Based on this information, researchers conducted assessment scales based on the following criteria:
- Type the observed variables with correlation coefficients less than 0.4 turn-general (these variables do not contribute much to the description of the concept to be measured, and many previous studies have used this criterion) .
- Choose a reliable scale greater than 0.6 Alpha (the concepts in this study is relatively new to the subject of research when respondents).
3.4.2 Regression analysis
Regression analysis was to find dependencies of a variable, called the dependent variable in one or more other variables, called the independent variable aims to estimate or predict the expected value of the dependent variable when anticipated value of the independent variable.

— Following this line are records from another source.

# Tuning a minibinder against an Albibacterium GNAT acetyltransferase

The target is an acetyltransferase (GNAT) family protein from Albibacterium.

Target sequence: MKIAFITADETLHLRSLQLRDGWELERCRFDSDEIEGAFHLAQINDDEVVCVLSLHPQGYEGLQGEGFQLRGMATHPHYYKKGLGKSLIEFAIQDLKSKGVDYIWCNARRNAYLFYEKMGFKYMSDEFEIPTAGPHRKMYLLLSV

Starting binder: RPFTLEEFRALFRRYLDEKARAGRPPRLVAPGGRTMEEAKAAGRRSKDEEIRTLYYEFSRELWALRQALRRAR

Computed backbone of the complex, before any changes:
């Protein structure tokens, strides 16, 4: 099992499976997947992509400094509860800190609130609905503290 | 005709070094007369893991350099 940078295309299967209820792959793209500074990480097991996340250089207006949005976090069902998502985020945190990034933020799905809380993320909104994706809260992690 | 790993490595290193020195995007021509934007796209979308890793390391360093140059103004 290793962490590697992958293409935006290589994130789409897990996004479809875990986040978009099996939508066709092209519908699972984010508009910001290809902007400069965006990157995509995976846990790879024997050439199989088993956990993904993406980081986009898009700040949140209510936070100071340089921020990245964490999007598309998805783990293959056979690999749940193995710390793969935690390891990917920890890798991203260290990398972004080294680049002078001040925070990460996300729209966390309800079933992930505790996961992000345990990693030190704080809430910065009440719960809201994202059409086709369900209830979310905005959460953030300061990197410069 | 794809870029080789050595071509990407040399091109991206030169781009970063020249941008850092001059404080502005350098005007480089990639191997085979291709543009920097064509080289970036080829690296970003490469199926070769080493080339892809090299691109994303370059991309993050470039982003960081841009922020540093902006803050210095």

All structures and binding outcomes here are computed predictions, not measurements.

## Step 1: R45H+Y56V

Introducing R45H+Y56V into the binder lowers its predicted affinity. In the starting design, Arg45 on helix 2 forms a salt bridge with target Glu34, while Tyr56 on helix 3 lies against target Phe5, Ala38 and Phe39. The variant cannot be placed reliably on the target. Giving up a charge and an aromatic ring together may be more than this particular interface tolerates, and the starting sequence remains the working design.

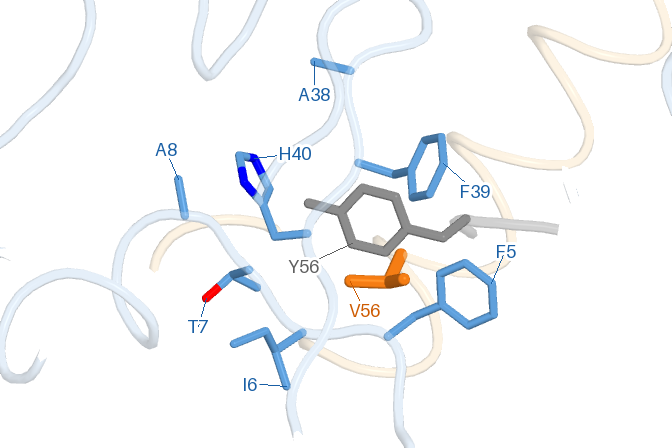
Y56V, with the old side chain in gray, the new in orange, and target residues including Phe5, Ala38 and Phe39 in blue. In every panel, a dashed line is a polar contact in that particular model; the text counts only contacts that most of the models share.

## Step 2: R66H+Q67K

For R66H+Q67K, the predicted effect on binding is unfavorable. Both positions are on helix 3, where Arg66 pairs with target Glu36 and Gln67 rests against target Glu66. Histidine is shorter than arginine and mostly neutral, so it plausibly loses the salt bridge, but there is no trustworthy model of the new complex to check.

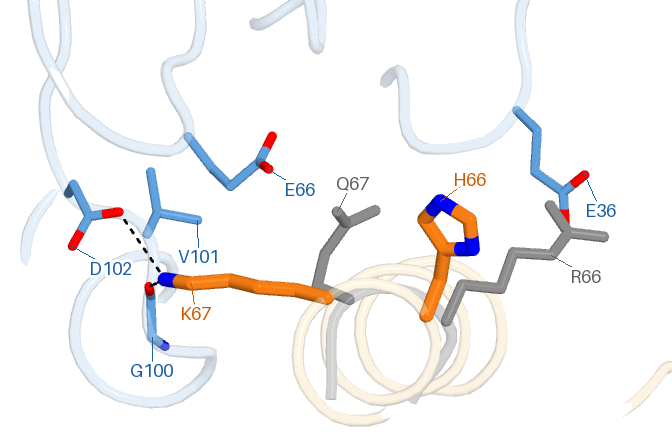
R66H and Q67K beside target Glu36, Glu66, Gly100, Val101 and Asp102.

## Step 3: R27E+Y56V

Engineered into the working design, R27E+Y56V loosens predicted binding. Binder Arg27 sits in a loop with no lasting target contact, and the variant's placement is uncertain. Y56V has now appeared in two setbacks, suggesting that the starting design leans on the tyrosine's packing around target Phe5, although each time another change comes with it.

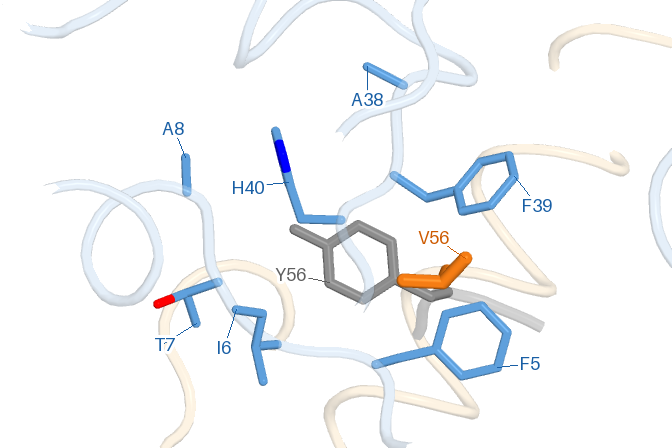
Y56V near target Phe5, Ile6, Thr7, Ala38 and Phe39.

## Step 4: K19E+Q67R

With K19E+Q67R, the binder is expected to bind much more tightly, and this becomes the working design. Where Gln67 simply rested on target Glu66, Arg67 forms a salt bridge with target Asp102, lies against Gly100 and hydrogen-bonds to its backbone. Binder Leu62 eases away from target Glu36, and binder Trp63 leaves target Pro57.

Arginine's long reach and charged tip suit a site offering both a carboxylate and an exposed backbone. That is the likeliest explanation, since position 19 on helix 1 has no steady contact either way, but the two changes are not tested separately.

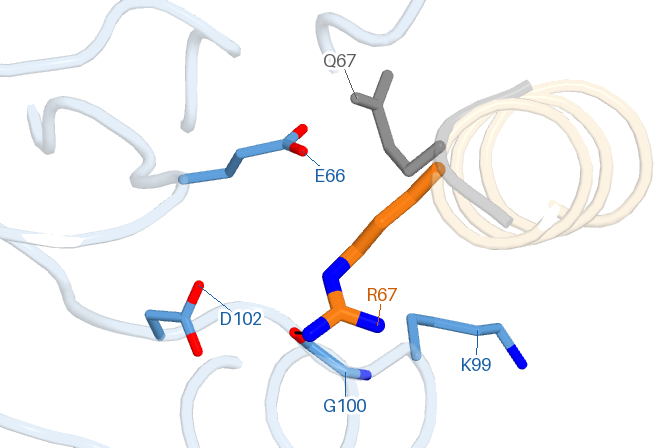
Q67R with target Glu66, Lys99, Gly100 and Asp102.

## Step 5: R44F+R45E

Some other names of the dependent variable and the following independent variables, Dependent variable: variable is explained, the forecast variables, variable regression, variable response, endogenous variables. Independent variables: explanatory variables, predictor variables, repressor, variable or variable control agents, exogenous.

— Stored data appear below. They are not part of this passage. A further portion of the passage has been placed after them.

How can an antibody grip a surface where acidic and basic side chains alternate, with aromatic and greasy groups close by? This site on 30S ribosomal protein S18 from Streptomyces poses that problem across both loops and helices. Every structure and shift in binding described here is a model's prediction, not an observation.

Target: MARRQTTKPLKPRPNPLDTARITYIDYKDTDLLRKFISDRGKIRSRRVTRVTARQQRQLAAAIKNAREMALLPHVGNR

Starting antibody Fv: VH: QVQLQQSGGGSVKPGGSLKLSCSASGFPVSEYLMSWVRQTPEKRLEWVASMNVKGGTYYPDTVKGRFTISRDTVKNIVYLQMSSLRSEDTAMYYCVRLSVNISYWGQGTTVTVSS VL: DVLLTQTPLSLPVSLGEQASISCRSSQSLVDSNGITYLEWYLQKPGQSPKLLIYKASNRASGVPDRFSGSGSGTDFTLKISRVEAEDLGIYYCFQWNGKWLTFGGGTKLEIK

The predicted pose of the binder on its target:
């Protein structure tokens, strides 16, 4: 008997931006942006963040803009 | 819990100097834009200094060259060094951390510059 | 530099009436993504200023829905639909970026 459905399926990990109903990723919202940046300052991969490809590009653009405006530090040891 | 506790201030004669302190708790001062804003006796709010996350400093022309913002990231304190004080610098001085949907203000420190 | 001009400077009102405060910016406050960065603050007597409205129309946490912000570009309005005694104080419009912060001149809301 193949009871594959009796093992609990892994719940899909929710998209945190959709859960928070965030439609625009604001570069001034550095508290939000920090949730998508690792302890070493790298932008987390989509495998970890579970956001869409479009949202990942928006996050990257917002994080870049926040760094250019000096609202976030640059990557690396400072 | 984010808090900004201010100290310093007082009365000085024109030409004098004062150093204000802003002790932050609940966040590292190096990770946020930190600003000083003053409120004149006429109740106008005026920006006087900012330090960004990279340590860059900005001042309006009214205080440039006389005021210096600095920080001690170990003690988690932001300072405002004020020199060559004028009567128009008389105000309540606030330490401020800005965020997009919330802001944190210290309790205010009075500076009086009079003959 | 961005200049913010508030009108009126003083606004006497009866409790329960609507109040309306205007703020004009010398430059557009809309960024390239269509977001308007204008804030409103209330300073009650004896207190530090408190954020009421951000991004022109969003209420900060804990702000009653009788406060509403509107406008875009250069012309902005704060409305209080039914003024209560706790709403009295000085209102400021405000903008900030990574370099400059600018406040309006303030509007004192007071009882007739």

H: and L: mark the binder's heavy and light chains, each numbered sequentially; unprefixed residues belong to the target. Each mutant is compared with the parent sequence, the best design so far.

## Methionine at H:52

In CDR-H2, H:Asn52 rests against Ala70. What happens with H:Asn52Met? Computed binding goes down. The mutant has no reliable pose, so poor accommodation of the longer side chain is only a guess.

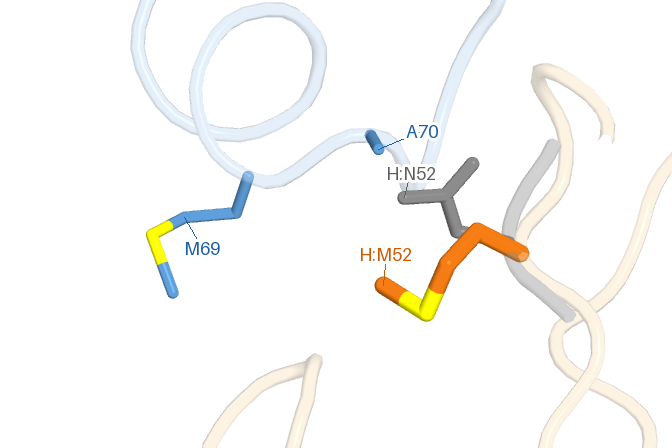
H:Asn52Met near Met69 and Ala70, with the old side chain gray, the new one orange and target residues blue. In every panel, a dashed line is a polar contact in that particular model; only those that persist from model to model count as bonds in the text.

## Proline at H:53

Although the regression analysis based on the idea of the dependence of one economic variable on other economic variables but technique itself regression analysis does not imply causality. Good examples of the confusion between these concepts conduct regression of burglary in a city with a number of police officers of the city. Y is called the burglary in a
year and X is the number of police officers. When we Regression Y on X, if we find a positive relationship of Y and X variables have statistically significant, the regression analysis to conclude: "Increase the number of police officers will increase the number burglary ".
Clearly, this analysis identified mistakes in a causal relationship. Increased police numbers is due to the strengthening of the police force in the context of increased burglary. So we have to correct the regression of police according Y. burglary or X according to regression analysis before we have correctly identified a causal relationship.
3.4.3 T - Test, ANOVA
The contents of this section in order to test the differences between qualitative variables with quantitative variables, for example the difference in satisfaction with banking services A customer objects (such as gender, age, income ...) or not. To achieve this we conducted analysis of variance ANOVA and independent-sample T - test. The difference was statistically significant with a 95% confidence level (or levels of meaning Sig. <0.05).
There are two procedures for the analysis of variance: ANOVA factor ANOVA and multiple factors. Custom research conducted analysis of variance one element or two elements, particularly for undergraduate thesis or Master of Science in net toward applied research, sample surveys are not too complicated, this type of study user testing variance factor will be done because we just test the qualitative variables to classify observations into different groups. Inspection includes inspection ANOVA between variance homogeneity of the group has a significant factor sig. > 0.05.
The two selected variables (e.g. gender only two shown is Status of Men and Women), therefore we will use the test of Independent-sample T - test (test the hypothesis of two overall average possible) to find differences with quantitative variables.